Le Collectif Enfance 31 qui regroupe des éducateurs, des psychologues, des assistantes sociales, des juges pour enfant, des avocats,  lance un cri d'alarme. Faute de moyens suffisants, le Conseil Départemental et la Protection Judiciaire de la jeunesse n'arrivent plus à répondre aux demandes de placement des enfants confrontés à la violence familiales, à des carences d'éducation familiale, au handicap ou à des problèmes de délinquance.

Les délais d'attente pour une prise en charge s’allongent

Prenons l'exemple d'enfants confrontés à de la violence familiale, à des carences d'éducation parentale, après la saisie d’un juge des enfants, il y a un délais d'attente de 5 à 7 mois avant qu'un éducateur n’intervienne. En attendant, on remet ces enfants dans leurs familles.
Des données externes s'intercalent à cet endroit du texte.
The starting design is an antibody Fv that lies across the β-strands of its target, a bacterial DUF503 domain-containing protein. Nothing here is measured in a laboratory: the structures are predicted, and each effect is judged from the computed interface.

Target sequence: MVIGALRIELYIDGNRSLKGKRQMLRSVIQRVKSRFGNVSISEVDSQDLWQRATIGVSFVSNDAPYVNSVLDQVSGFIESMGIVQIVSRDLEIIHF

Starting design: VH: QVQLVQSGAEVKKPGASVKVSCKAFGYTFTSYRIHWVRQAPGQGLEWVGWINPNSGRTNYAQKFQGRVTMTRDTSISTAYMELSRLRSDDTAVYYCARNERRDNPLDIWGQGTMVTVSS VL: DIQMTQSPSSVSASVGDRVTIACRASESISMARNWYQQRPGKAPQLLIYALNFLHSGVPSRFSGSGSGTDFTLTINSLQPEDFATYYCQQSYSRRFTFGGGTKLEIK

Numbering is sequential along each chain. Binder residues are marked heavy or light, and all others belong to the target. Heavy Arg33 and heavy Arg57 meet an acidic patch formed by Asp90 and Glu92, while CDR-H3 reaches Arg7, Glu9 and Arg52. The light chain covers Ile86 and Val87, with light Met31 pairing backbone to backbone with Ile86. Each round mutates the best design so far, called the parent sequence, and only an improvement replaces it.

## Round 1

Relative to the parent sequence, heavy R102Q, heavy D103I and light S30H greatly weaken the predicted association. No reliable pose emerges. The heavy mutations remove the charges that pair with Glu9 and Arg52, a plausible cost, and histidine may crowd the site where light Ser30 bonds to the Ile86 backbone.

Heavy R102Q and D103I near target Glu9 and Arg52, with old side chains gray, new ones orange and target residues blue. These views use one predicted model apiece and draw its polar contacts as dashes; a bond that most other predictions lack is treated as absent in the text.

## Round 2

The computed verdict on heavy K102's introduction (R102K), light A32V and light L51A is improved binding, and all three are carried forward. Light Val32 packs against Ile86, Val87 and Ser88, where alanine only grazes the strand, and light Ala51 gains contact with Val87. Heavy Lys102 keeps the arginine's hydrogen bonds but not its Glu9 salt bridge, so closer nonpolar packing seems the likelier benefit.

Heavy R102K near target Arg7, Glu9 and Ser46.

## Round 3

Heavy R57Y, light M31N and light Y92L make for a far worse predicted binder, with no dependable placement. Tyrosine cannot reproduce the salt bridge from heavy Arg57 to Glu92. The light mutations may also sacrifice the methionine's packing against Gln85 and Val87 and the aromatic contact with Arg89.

« Ce sont souvent les parents qui nous alertent, et on est obligé de leur dire non. Faute de moyen, les enfants qui sont en grande difficulté voire en situation de maltraitance sont laissés à leur domicile, les parents laissés à eux même. Nous sommes obligés de bricoler des solutions de fortune, faute de prise en charge adaptée » - explique Martine Urzay assistante sociale à Toulouse dans le quartier des Minimes, représentante du syndicat Sud au Conseil Départemental de Haute-Garonne et membre du Collectif Enfance 31.

Martine Urzay - assistante sociale - "les parents et les enfants sont laissés à eux même"
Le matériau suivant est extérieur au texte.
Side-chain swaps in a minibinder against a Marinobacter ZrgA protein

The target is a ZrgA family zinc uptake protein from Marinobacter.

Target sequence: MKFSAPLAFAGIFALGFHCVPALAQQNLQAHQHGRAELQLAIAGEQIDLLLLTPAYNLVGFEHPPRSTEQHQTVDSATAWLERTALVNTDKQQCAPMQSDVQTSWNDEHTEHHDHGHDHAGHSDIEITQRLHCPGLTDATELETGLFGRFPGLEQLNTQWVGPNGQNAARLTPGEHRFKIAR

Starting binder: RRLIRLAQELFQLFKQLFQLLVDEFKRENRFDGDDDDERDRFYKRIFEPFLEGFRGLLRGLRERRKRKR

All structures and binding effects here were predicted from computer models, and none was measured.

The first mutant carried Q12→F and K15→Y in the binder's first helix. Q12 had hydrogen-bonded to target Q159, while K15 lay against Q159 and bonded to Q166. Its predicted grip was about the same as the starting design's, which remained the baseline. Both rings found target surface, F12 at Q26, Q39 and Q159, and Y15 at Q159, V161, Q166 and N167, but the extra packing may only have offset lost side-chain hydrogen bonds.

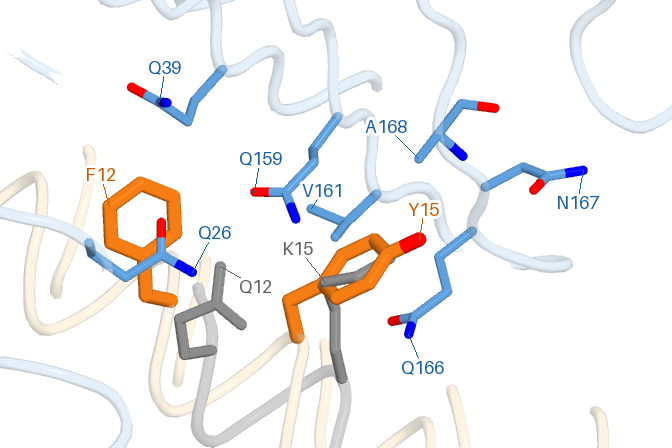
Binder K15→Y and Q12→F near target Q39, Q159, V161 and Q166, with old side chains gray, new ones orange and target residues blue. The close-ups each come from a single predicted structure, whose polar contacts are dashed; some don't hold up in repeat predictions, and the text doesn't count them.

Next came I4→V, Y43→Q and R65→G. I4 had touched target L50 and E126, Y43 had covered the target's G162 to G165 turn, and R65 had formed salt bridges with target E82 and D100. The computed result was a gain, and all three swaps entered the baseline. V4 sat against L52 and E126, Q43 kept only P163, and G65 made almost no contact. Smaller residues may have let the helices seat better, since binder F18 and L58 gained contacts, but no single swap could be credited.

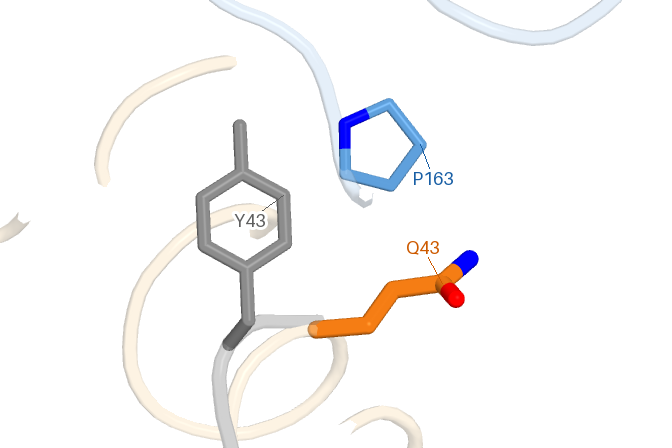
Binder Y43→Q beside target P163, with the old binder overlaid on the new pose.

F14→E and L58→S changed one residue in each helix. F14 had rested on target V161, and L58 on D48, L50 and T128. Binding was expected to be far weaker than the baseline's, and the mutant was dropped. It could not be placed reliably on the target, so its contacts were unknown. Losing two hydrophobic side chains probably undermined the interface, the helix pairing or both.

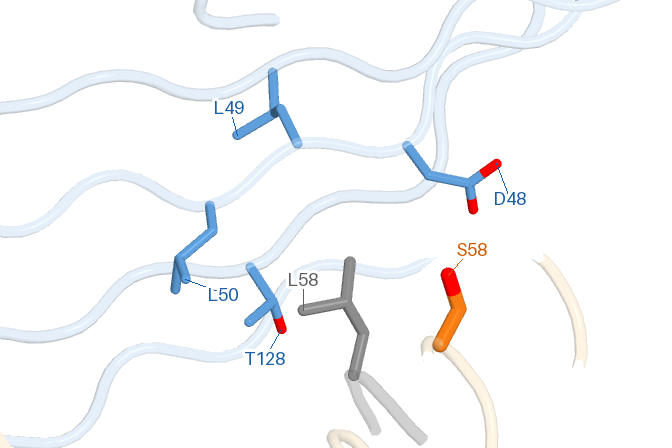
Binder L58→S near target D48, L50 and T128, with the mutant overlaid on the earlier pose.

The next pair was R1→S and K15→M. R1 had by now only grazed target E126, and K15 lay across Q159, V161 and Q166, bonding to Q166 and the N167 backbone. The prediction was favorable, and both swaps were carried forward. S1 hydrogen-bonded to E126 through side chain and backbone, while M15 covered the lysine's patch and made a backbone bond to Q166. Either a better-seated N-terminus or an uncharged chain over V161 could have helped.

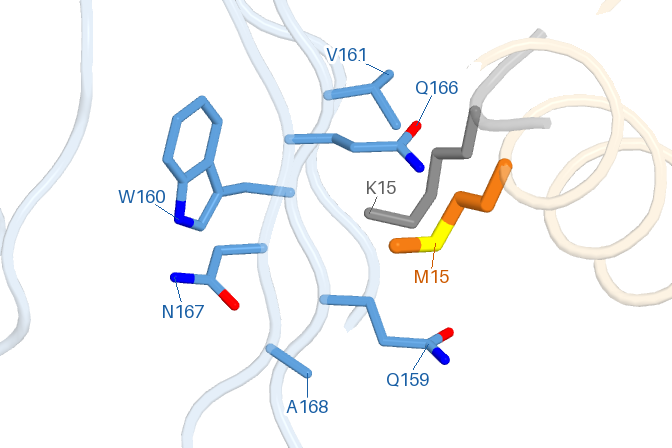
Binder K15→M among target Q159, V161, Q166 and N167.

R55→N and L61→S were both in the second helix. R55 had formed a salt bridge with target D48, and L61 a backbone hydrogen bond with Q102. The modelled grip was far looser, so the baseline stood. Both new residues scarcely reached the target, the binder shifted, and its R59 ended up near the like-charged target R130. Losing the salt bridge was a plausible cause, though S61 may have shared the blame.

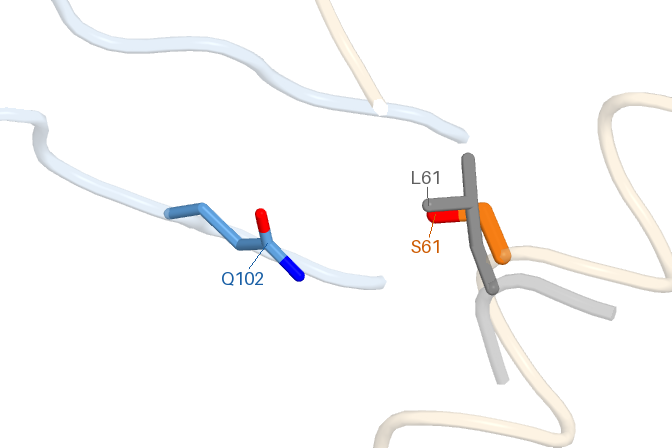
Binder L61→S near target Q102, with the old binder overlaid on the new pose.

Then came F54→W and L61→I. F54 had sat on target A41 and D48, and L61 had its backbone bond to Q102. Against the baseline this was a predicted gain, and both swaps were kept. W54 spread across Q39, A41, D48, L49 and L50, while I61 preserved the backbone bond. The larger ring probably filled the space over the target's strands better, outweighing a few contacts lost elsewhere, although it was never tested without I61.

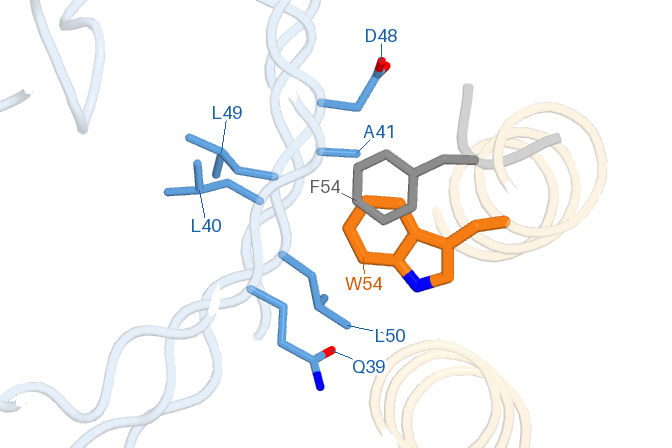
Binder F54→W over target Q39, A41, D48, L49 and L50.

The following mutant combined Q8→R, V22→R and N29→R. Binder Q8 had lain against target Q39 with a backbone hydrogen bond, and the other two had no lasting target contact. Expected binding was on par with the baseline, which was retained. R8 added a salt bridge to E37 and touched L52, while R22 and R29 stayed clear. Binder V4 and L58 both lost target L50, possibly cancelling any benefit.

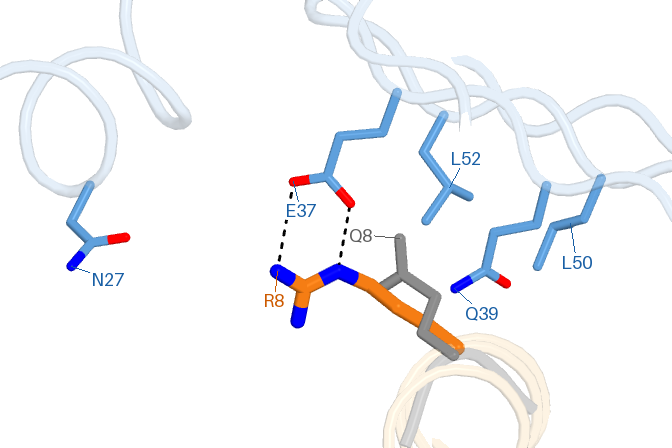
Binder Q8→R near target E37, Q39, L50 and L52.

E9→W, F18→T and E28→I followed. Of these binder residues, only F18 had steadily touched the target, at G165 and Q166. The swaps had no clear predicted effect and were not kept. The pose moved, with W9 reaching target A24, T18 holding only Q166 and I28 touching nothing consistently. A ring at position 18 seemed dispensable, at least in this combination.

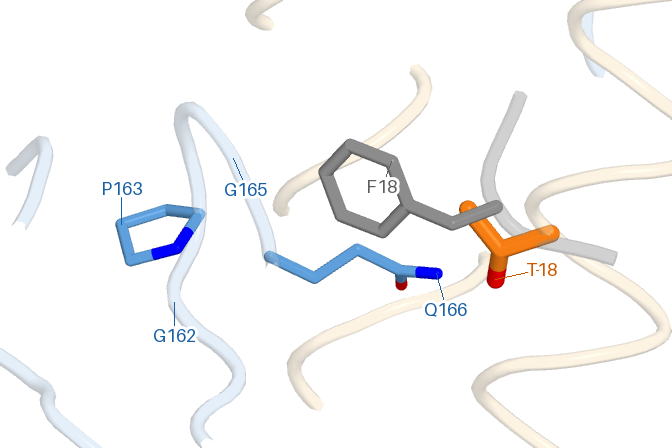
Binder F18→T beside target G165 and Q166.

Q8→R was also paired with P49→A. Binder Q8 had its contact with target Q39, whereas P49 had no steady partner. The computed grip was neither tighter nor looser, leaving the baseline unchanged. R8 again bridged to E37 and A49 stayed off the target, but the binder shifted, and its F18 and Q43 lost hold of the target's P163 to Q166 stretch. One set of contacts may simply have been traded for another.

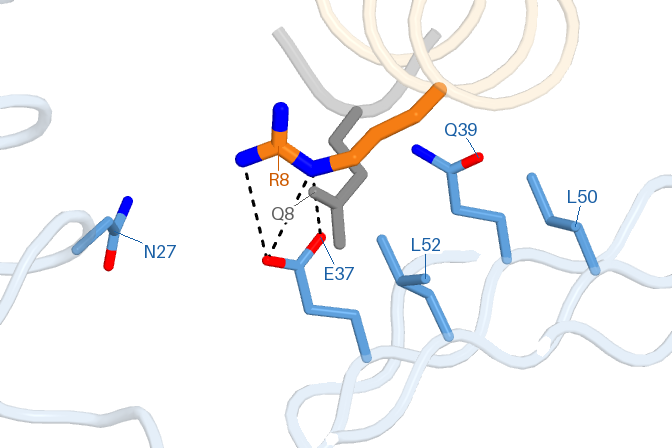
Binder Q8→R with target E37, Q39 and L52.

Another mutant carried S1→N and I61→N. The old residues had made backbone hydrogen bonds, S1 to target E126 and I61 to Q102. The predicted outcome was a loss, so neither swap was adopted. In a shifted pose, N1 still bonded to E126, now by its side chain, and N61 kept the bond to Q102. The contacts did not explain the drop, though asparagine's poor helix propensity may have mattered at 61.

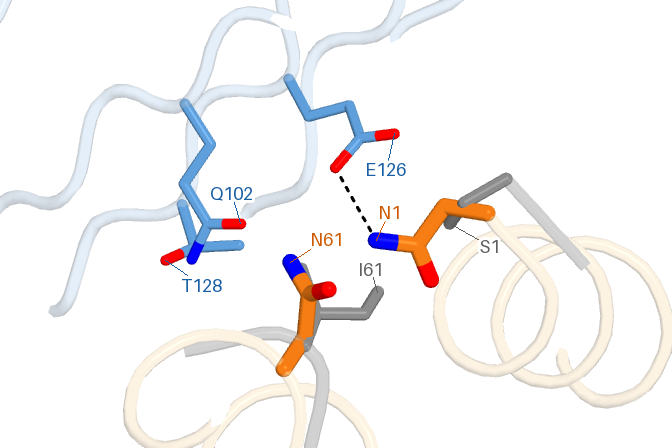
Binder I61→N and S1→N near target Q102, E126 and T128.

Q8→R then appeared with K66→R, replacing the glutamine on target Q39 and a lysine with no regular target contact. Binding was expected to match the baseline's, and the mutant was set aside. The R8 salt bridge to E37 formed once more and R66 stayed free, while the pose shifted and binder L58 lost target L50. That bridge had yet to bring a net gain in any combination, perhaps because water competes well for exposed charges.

Martine Urzay - Assistante Sociale - Syndicat Sud Conseil Départemental - invitée de France Bleu Occitanie - Radio France
Martine Urzay - Assistante Sociale - Syndicat Sud Conseil Départemental - invitée de France Bleu Occitanie © Radio France - Olivier Lebrun

Tous les secteurs sont touchés, les parents confrontés à une déficience psychologique de leur enfant, ou au handicap doivent parfois attendre 18 mois pour être reçu par un psychologue en consultation en CMPP (Centre médico-psycho-pédagogique.)
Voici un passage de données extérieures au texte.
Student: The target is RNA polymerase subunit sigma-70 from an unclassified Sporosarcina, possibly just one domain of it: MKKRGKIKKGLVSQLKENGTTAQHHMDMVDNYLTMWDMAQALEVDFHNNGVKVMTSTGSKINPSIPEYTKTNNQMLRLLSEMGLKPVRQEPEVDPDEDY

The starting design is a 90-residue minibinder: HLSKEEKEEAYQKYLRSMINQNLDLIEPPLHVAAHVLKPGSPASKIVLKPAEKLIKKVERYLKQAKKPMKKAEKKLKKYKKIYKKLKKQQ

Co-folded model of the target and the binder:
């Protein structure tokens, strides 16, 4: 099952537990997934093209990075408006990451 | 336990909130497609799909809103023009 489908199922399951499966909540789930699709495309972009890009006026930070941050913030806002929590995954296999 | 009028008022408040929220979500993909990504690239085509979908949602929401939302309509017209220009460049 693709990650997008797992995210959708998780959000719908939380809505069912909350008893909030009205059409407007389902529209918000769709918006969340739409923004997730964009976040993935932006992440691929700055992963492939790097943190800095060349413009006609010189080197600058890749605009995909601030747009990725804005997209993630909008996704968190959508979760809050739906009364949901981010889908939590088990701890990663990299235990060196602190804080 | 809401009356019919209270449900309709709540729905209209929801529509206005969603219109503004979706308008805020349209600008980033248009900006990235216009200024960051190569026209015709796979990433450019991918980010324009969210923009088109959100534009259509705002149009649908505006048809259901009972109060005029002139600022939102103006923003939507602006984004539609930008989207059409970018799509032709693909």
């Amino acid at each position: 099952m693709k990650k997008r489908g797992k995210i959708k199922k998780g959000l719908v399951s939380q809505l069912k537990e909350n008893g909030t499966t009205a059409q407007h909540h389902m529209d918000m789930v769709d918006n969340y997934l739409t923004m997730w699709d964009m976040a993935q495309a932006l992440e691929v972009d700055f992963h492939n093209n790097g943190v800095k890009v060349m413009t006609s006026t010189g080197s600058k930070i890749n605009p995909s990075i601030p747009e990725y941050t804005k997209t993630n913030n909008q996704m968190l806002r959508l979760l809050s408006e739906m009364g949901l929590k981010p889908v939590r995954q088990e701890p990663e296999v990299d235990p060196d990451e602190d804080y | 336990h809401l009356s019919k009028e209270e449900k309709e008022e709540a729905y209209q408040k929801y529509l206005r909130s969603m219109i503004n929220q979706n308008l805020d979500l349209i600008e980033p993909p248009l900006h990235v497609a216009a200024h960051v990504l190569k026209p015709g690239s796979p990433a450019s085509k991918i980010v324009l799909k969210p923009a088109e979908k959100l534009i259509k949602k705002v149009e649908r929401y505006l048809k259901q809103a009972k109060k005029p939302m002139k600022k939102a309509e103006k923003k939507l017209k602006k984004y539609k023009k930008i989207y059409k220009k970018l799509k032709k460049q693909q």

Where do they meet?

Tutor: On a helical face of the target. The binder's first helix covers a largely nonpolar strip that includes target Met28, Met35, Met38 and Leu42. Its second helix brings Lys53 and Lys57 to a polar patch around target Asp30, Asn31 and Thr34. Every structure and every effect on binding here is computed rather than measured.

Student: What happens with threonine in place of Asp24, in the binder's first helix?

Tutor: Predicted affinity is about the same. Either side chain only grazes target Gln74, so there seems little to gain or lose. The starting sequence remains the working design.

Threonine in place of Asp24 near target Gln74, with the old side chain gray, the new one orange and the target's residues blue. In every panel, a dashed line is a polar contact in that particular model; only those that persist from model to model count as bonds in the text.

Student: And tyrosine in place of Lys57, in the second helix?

Les parents d’enfants handicapés sont démunis quand ils s’adressent à la Maison Départementale des personnes handicapées, ils n’ont pas toujours de réponse. Il faut un à deux ans voire plus pour une admission en établissement spécialisé (ITEP ou IME), au moins 700 enfants dans le département sont en attente d’une prise en charge.

Le Conseil Départemental de Haute Garonne  consacre  140 Millions d'€ par an à l'aide sociale à l'enfance, soit 10% de son budget. Pour le Collectif Enfance 31 c’est largement insuffisant, car ce budget reste stable alors que la population augmente chaque année, et les besoins de prise en charge des enfants en difficulté sont grandissants.

Le Collectif Enfance 31 demande l’organisation d'Etats Généraux de l'Enfance en Haute-Garonne dans le courant 2018 pour rechercher des réponses adaptées à ces enfants en recherche de placement ou de prise en charge.

Le Conseil départemental de Haute-Garonne précise : 

  • Concernant la prise en charge d'enfants confrontés à des violences familiales ou des carences éducatives de la part de leurs parents, la collectivité parle d'un délai d'intervention d'un éducateur compris entre 2 et 4 mois. Pour les cas de maltraitance avérés : "il y a un placement hors de la famille et toutes les mesures sont bien exécutées par le Département" assure-t-on dans les services du Conseil départemental de Haute-Garonne.
  • Le budget alloué à l'aide à l'enfance augmentera de 10% en 2018.